-- Opening Marker --

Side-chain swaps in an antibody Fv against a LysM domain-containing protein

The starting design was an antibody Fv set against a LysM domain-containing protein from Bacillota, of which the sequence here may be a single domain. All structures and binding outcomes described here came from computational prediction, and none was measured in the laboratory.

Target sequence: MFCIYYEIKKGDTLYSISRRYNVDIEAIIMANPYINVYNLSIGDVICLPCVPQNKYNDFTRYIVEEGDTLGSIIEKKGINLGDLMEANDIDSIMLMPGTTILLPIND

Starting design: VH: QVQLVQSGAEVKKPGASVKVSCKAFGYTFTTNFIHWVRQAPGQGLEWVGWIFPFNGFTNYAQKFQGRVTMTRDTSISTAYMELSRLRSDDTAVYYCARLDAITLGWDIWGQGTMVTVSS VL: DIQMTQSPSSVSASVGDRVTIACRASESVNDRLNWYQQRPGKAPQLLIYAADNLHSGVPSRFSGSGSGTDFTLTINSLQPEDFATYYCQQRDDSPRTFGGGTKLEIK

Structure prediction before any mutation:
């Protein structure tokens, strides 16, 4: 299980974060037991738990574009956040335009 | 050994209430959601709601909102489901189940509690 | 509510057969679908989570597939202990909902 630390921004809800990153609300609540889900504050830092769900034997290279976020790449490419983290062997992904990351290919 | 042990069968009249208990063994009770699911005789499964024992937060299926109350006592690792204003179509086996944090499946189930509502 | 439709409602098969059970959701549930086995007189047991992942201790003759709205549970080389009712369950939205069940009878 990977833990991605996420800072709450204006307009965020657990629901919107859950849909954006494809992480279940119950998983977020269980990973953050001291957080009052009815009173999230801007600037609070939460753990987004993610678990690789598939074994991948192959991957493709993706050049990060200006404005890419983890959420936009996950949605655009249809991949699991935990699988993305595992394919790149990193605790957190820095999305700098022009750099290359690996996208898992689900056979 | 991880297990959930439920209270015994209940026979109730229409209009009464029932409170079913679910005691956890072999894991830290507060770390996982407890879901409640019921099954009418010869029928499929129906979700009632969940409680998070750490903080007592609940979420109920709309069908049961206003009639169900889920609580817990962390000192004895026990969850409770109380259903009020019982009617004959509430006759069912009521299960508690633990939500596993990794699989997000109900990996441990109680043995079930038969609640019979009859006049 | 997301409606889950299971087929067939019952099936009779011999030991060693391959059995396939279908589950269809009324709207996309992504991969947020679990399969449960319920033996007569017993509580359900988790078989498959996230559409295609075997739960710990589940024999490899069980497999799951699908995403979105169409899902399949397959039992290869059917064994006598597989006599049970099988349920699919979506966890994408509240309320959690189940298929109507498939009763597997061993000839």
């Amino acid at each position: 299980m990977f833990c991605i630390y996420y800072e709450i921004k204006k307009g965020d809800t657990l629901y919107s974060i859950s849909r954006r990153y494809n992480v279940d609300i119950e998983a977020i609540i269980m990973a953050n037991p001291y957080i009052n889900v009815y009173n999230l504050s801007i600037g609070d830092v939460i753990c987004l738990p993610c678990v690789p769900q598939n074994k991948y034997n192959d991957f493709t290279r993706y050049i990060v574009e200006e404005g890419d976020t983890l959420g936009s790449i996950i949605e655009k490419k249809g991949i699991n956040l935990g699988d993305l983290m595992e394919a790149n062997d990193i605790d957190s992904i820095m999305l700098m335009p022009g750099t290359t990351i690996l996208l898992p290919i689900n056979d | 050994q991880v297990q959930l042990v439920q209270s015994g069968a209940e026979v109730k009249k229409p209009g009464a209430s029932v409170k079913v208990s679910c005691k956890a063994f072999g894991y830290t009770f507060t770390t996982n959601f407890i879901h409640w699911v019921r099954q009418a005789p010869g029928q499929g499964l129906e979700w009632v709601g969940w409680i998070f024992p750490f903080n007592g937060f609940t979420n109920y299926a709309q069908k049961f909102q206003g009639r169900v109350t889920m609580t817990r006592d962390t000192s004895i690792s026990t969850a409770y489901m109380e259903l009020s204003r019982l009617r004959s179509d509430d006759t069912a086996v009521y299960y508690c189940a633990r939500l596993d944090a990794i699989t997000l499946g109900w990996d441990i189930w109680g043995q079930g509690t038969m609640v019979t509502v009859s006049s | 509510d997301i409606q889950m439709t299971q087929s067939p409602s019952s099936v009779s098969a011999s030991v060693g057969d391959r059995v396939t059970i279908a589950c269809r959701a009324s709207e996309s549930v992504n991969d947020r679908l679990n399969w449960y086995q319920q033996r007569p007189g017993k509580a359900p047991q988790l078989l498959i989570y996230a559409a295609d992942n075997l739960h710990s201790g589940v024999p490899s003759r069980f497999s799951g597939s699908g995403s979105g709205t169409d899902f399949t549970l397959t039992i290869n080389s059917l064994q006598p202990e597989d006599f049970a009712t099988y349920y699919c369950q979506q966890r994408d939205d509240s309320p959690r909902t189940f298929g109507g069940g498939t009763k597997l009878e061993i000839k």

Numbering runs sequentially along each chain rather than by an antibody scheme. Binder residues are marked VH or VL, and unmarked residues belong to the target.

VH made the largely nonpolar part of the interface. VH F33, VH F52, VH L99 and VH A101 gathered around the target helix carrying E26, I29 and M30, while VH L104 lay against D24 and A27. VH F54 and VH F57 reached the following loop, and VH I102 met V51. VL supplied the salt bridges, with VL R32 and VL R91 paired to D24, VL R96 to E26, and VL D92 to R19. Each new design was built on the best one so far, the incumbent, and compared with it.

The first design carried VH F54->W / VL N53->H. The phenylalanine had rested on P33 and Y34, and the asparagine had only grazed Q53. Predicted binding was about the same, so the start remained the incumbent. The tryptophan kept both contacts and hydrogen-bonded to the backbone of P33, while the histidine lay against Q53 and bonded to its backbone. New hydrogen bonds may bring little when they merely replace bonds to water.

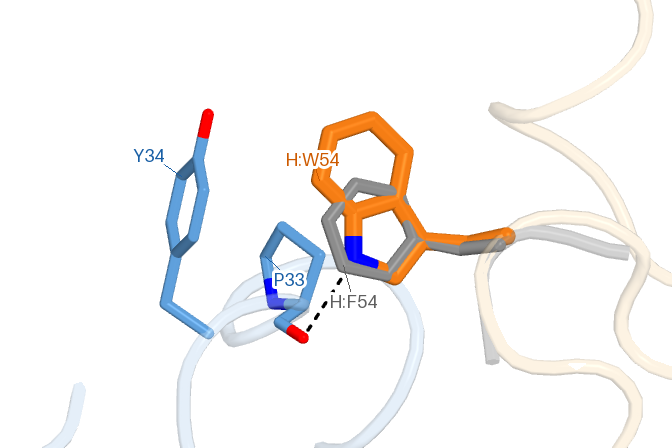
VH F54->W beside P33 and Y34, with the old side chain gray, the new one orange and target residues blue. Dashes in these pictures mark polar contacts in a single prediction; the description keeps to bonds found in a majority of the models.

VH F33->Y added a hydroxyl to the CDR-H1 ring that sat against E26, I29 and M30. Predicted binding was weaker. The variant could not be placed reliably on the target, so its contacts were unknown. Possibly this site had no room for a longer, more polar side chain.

-- Closing Marker --

■ THE PROBLEM ■
Exactly as they stand, set down the lines from the top of the data through the line with "Structure prediction before".

■ SOLUTION TO THE EXERCISE ■
Side-chain swaps in an antibody Fv against a LysM domain-containing protein

The starting design was an antibody Fv set against a LysM domain-containing protein from Bacillota, of which the sequence here may be a single domain. All structures and binding outcomes described here came from computational prediction, and none was measured in the laboratory.

Target sequence: MFCIYYEIKKGDTLYSISRRYNVDIEAIIMANPYINVYNLSIGDVICLPCVPQNKYNDFTRYIVEEGDTLGSIIEKKGINLGDLMEANDIDSIMLMPGTTILLPIND

Starting design: VH: QVQLVQSGAEVKKPGASVKVSCKAFGYTFTTNFIHWVRQAPGQGLEWVGWIFPFNGFTNYAQKFQGRVTMTRDTSISTAYMELSRLRSDDTAVYYCARLDAITLGWDIWGQGTMVTVSS VL: DIQMTQSPSSVSASVGDRVTIACRASESVNDRLNWYQQRPGKAPQLLIYAADNLHSGVPSRFSGSGSGTDFTLTINSLQPEDFATYYCQQRDDSPRTFGGGTKLEIK

Structure prediction before any mutation:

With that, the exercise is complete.